К нему вернулась мысль, посещавшая его ранее: возможно, она на самом деле не состоит в Полиции Мысли, но тогда она шпион-любитель, что представляет собой самую большую опасность. Он не знал, как долго она на него смотрела, но, возможно, минут пять, и не исключено, что он не контролировал черты своего лица должным образом. Ужасно опасно допускать такое; нельзя, чтобы твои мысли блуждали, когда ты в общественном месте или в зоне видимости телеэкрана. Тебя может выдать любая мелочь. Нервный тик, неконтролируемый беспокойный взгляд, привычка что-то бормотать про себя, – всё, что даёт возможность предположить, что ты отклонился от нормы, что у тебя есть, что скрывать.
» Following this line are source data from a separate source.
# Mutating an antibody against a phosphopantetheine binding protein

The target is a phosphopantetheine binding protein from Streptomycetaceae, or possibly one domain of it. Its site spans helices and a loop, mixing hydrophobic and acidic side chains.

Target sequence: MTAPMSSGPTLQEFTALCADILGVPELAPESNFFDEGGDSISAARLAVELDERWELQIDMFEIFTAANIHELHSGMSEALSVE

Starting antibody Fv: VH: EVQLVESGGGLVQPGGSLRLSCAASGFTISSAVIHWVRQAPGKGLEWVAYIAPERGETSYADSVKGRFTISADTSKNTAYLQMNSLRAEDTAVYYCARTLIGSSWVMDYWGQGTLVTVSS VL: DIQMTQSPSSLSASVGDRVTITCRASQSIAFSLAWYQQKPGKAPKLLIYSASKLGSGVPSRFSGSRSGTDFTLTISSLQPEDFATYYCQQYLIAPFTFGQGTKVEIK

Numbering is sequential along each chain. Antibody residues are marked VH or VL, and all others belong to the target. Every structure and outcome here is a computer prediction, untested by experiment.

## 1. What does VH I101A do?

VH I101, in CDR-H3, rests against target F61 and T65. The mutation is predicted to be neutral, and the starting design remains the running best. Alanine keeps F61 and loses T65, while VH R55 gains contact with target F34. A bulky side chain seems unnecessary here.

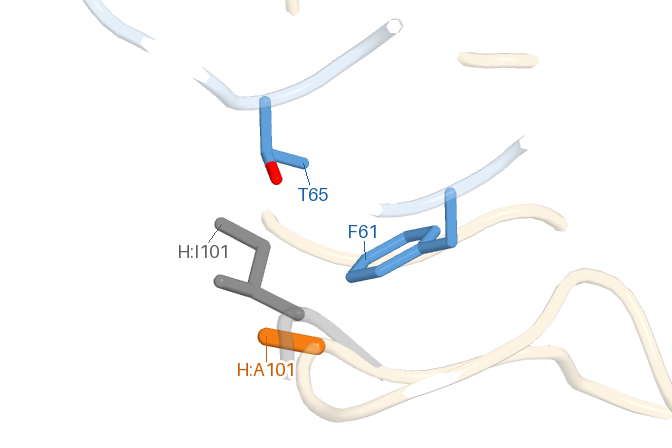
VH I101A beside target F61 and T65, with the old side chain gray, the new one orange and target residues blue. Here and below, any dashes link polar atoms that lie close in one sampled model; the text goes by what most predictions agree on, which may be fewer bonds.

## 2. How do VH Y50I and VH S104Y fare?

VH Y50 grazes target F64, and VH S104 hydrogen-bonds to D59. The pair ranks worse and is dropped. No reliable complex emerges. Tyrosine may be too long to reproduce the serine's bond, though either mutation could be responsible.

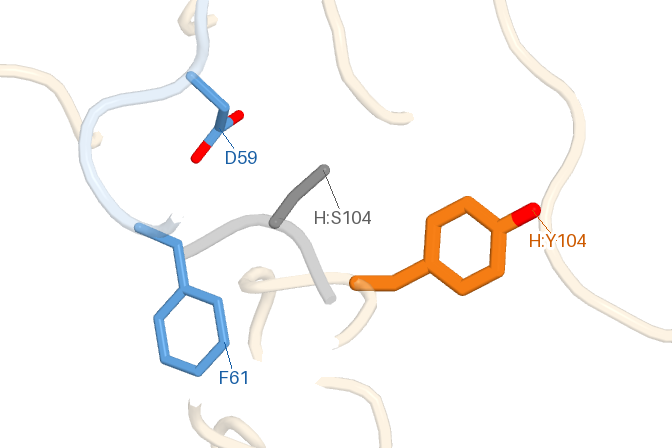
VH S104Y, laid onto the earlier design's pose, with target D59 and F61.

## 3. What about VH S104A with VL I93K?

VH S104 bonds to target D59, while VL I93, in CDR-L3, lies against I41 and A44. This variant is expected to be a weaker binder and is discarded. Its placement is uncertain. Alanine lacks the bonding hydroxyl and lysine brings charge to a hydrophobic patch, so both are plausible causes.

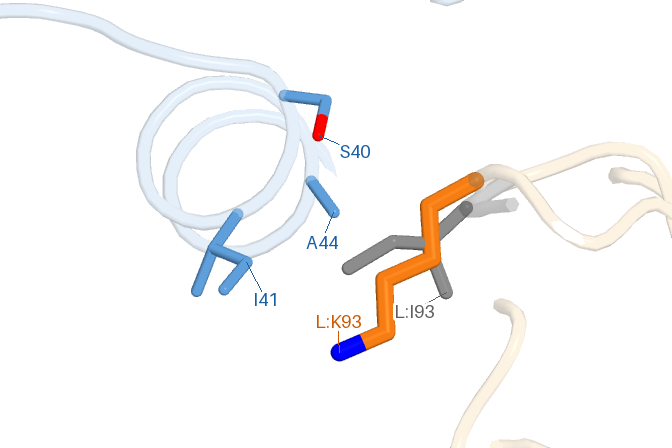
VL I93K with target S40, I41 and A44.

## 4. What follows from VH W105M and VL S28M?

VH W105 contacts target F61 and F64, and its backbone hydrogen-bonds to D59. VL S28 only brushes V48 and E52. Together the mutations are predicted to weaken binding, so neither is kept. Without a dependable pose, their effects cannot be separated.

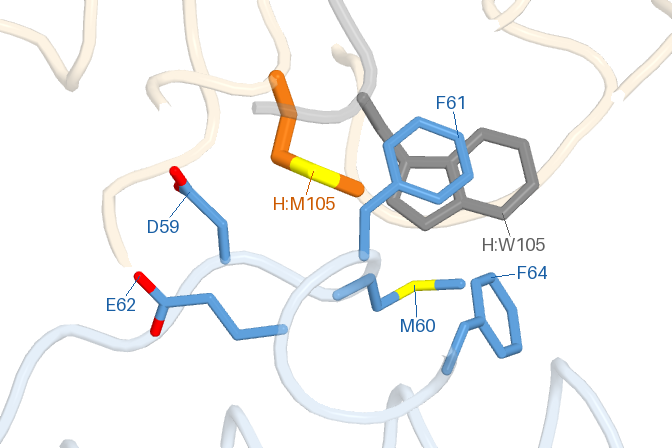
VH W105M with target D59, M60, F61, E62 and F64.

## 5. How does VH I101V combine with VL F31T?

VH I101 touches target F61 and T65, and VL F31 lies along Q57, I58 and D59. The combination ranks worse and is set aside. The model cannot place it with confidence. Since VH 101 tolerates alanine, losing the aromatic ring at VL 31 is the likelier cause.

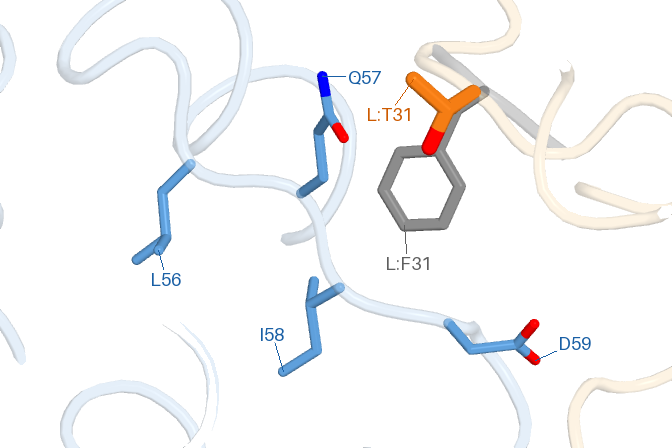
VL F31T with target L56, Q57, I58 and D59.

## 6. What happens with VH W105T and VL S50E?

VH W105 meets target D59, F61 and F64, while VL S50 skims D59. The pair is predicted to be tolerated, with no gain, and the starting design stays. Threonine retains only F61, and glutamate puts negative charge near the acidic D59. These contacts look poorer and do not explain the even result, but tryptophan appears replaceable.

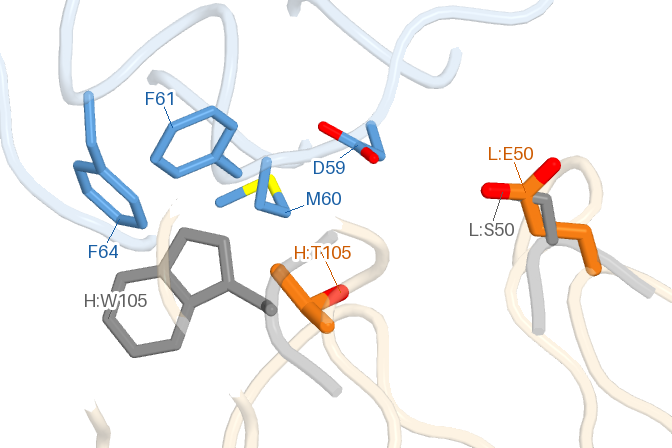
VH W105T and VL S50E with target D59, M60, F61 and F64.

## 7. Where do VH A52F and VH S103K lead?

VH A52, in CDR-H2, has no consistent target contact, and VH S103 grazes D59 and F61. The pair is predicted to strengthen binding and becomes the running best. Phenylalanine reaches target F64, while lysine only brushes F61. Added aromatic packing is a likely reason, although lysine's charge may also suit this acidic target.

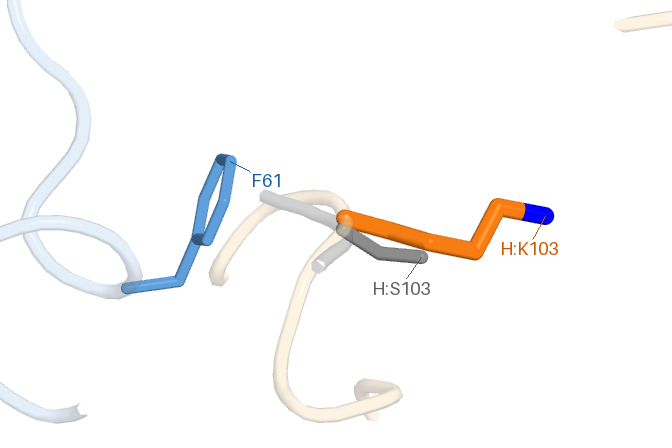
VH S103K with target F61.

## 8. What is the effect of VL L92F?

В любом случае, уже само по себе несоответствующее выражение лица (недоверчивый взгляд, когда, например, объявляют о победе) является наказуемым преступлением. В Новоязе даже слово для него было: ЛИЦЕПРЕСТУПЛЕНИЕ, так это называлось.
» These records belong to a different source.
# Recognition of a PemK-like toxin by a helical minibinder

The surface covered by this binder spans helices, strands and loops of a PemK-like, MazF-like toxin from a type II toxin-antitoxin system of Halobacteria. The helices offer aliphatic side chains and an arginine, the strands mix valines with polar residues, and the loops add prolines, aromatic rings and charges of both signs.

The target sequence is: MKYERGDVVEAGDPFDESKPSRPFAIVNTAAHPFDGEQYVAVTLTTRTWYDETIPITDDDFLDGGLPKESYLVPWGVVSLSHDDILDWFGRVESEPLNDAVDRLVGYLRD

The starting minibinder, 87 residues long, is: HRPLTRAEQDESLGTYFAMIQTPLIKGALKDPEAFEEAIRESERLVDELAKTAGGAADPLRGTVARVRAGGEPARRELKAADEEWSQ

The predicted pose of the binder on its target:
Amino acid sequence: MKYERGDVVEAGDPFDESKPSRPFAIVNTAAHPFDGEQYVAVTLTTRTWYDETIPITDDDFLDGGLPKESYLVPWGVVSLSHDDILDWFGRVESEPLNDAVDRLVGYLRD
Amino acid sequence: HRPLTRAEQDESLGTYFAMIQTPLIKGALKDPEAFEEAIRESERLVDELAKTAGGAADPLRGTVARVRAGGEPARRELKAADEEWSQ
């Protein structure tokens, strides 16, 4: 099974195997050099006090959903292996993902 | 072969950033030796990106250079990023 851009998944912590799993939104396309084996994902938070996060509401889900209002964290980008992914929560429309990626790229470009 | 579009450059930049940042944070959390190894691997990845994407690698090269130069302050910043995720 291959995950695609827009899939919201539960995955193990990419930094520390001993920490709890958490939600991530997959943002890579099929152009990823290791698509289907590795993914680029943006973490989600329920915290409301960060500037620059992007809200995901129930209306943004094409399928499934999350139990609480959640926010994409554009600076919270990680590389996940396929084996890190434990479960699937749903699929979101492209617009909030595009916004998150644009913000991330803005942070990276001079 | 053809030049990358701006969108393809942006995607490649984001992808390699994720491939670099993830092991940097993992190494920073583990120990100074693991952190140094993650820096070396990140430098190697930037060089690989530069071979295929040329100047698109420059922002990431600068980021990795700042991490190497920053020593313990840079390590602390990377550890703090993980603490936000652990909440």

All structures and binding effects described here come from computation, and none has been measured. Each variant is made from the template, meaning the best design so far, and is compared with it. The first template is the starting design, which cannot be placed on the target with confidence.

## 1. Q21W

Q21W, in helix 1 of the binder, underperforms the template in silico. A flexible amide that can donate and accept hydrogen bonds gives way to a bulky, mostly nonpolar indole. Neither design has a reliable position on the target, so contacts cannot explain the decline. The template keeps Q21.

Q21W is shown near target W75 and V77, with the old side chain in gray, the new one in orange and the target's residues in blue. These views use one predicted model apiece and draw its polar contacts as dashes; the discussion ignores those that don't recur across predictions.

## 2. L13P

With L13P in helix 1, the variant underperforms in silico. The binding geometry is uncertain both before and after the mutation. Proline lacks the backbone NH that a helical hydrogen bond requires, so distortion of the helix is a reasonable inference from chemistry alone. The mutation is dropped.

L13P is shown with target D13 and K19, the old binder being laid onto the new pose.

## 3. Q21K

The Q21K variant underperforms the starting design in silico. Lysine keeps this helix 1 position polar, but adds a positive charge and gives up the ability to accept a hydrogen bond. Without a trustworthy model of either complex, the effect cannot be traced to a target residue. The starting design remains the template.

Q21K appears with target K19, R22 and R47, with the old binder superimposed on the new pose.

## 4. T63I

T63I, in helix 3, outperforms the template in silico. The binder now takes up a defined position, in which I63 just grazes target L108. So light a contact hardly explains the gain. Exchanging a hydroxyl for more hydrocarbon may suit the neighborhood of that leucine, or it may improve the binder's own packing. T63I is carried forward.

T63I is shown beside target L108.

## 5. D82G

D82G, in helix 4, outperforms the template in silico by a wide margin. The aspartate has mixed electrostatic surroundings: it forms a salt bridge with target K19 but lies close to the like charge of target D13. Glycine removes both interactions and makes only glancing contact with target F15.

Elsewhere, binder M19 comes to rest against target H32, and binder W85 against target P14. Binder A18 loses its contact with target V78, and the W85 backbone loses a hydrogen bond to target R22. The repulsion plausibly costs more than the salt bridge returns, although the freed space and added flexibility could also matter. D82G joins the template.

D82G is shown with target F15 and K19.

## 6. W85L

Девушка снова повернулась к нему спиной. Может, она и не преследует его в конце концов, может, то, что она садилась так близко к нему эти последние два дня, было просто совпадением. Его сигарета потухла, и он аккуратно отложил её на край стола. Ещё покурит её после работы, если табак не высыпется. Вполне вероятно, что человек за соседним столиком – шпион из Полиции Мысли, и вполне вероятно, что Уинстон из-за этого через три дня окажется в подвалах Министерства Любви, но остаток сигареты нельзя выбрасывать. Сайм свернул свою полоску бумаги и убрал в карман. Парсонс снова заговорил:

– Я тебе не рассказывал, старина, – начал он, со смешком отводя в сторону кончик трубки, – не рассказывал тебе про тот раз, когда мои сорванцы подожгли юбку одной торговке на рынке из-за того, что она заворачивала сосиски в плакат с Б.Б.? Подкрались к ней сзади с коробкой спичек и подожгли. Здорово она обгорела, думаю. Во хулиганы! А? Без ножа зарежут! Подготовку высший класс им теперь дают в Агентах. Лучше даже, чем в мои годы. Думаешь, чем их недавно снабдили? Ушными трубками для подслушивания через замочную скважину! Моя девчушка принесла одну такую домой как-то вечером. Опробовала её у двери в нашу гостиную и полагает, что расслышала в два раза больше, чем если бы просто приложила ухо к дырке. Конечно, понимаешь, это так, игрушка. А всё ж наводит их на правильную мысль. А?

На этот раз телеэкран издал пронзительный свист. Это был сигнал вернуться к работе. Все трое мужчин вскочили на ноги, чтобы присоединиться к толпе, штурмующей лифты; из сигареты Уинстона высыпались остатки табака.